An inquiry into NSW public school infrastructure heard on Monday that students at Concord High School refuse to eat or drink so they can avoid using the ‘absolutely disgraceful’ toilets (pictured, toilets at Concord High School)

‘We have parents complaining their children have (urinary tract infections), bladder issues, because children refuse to go to the toilet during the day,’ Ms Hilsz said.

Some school toilets don’t have working soap dispensers, the doors don’t lock, they’re dark and they stink from decades worth of urine soaking into tiling grout, Ms Hilsz said.

In its submission to the committee, Concord High School Parents and Citizens Association noted their school was short of toilets and demountable bathrooms had been installed, with no plan to replace them.

Federation of Parents and Citizens Associations of NSW vice president Yvonne Hilsz (pictured) told the inquiry disgusting toilets, overcrowding, demountable classrooms and a lack of consultation is influencing parents to send their children to private schools

Federation of Parents and Citizens Associations of NSW vice president Yvonne Hilsz (pictured) told the inquiry disgusting toilets, overcrowding, demountable classrooms and a lack of consultation is influencing parents to send their children to private schools

Volunteers had managed to secure a $150,000 grant from the government to upgrade bathrooms, and were informed that was enough to upgrade just four toilets, which could take up to a year.

The school has one wheelchair accessible toilet, on the second floor of a building where the lift does not work.

Demountable classrooms were also being used to address overcrowding in growing catchments, encroaching on school ovals and preventing children from exercising, the inquiry heard.

Temporary infrastructure, overcrowding and a lack of consultation with school communities about catchment and enrolment was pushing parents who can afford it to send their children to private schools, Ms Hilsz said.

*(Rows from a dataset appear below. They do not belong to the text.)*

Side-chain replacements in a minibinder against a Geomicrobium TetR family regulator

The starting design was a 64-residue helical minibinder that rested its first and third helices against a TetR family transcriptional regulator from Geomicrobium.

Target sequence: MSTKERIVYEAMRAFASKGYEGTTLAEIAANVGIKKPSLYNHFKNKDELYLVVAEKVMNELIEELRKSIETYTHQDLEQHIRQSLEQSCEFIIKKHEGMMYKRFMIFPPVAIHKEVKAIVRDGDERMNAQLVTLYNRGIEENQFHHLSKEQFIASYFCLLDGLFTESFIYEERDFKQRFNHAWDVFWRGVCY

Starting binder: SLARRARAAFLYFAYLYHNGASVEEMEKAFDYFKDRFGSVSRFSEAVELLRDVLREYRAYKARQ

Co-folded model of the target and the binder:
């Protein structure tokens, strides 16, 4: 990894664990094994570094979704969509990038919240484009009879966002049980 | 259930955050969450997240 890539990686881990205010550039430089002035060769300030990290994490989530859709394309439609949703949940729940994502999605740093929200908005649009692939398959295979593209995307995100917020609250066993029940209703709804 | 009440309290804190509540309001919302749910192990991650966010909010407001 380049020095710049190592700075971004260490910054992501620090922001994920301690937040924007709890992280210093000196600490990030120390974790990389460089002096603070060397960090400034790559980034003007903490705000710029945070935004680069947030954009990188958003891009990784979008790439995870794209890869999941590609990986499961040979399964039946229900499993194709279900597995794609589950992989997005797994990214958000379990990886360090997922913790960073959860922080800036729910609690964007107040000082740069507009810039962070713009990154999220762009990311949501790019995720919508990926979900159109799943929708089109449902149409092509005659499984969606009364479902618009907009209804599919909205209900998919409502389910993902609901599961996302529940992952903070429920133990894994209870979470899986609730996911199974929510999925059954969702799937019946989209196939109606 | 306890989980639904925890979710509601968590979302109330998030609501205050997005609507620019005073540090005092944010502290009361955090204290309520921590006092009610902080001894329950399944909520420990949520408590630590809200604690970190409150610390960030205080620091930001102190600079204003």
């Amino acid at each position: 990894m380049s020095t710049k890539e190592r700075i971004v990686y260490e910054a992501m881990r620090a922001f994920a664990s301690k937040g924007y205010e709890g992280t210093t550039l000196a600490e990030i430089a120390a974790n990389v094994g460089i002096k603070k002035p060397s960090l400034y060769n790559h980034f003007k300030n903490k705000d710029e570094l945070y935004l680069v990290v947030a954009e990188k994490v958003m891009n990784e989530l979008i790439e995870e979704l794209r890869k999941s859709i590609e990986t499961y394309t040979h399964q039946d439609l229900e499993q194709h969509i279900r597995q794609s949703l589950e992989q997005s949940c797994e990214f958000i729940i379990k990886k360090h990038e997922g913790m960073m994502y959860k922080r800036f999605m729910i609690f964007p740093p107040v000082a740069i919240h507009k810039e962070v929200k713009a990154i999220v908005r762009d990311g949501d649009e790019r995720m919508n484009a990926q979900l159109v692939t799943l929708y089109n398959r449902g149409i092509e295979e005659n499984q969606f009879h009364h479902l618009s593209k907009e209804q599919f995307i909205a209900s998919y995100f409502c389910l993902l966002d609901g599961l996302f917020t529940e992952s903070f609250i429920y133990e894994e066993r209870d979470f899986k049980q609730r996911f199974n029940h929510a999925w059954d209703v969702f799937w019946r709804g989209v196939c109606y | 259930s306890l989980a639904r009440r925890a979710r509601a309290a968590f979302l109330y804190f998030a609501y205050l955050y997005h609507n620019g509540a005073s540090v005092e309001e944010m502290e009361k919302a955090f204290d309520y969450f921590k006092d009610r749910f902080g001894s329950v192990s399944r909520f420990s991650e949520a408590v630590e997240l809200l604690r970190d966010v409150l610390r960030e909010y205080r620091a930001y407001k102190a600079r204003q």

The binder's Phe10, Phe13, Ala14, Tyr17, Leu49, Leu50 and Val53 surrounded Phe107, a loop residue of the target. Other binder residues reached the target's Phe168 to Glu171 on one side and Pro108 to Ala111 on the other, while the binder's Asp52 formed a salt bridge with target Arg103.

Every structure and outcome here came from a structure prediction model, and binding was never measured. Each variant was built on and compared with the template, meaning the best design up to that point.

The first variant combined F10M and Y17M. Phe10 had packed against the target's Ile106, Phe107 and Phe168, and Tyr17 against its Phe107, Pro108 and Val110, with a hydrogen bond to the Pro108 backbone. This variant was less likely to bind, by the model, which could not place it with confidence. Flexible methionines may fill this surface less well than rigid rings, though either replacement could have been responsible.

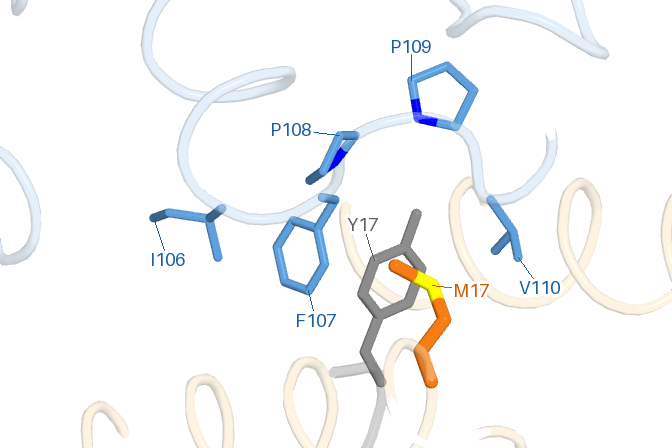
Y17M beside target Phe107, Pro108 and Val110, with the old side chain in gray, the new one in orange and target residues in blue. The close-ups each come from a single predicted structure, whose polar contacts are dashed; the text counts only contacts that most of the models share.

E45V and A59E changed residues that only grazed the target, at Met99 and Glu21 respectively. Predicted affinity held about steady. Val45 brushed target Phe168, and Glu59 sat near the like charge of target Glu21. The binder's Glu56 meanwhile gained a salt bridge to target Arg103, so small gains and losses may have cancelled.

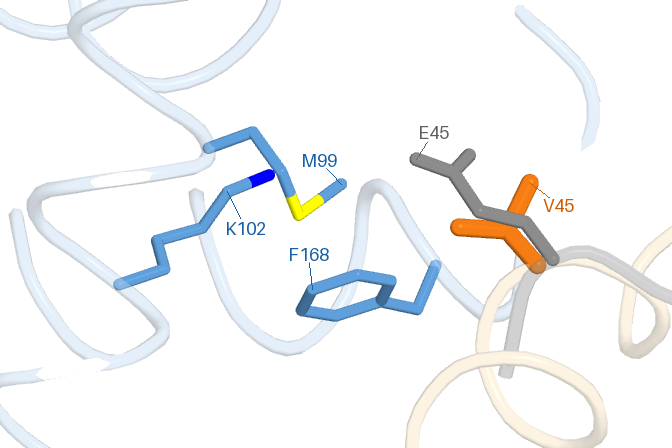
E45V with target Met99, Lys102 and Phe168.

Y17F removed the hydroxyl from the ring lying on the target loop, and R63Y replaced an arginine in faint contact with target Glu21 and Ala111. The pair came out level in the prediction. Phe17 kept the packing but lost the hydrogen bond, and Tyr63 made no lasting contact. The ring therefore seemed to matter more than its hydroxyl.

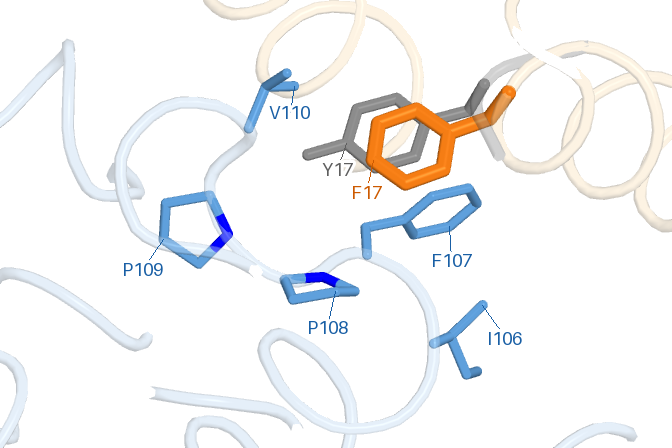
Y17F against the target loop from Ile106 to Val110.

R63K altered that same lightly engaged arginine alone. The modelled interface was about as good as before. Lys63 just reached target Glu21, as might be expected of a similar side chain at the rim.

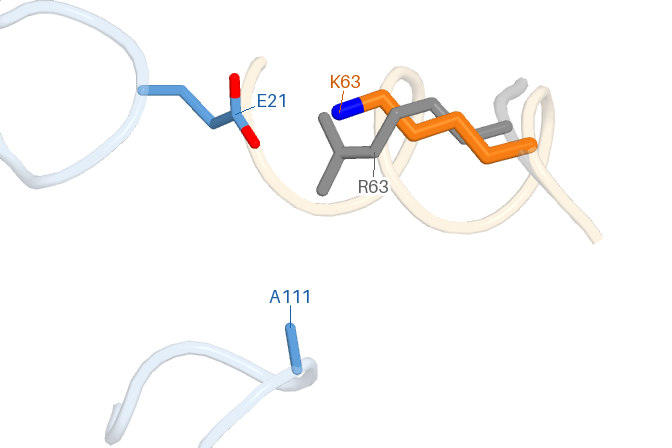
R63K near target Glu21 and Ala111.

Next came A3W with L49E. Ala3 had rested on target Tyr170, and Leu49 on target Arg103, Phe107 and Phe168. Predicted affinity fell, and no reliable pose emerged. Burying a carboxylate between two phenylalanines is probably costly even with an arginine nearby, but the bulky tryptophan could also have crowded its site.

‘Where there is option for private, and budget availability for parents to go private … they will move out of public education and by year five many have already started to move into private (schools),’ she said.

That option is not available to everyone.

‘I’m a cleaner, I can’t pay thousands and thousands of dollars a year for my children’s school and we should all have the same opportunity,’ Gillieston Primary School parent Katie Ferguson told the inquiry.

Ms Ferguson said she was excited to find a mention of Gillieston in a government document outlining $5 million funding until she realised it was to build a new private school.

‘It breaks my heart,’ she told the hearing.

The new school, despite not being built yet, also came up first in her ServiceNSW app when she tried to access an Active Kids voucher last week, Ms Ferguson said.

Parent's told the inquiry that Gillieston Primary School (pictured) has not been maintained or upgraded despite exponential growth in the area. The school is not connected to sewerage and has chicken wife for a fence

Parent’s told the inquiry that Gillieston Primary School (pictured) has not been maintained or upgraded despite exponential growth in the area. The school is not connected to sewerage and has chicken wife for a fence

Another Gillieston parent, Todd Sellers, said the public school has not been maintained and upgraded to meet the exponential growth in the NSW Hunter town of Maitland where it’s situated.

All but two buildings are demountable and so are some of the toilets.

‘I can go to a music festival and go to the toilet in better conditions than my children do,’ Ms Ferguson said.

The school is not connected to sewerage, and has chicken wire for a fence, which the department says is adequate because it’s a ‘rural school’, despite being across the road from newly built suburban style housing.

Parents were looking to send their children elsewhere and teachers were unlikely to stay at the school either.

‘They come to the school because it’s a job and it’s a paycheck, but after a certain period of time they’ll start applying for other schools with other opportunities. Gillieston doesn’t get the opportunities,’ Ms Ferguson said.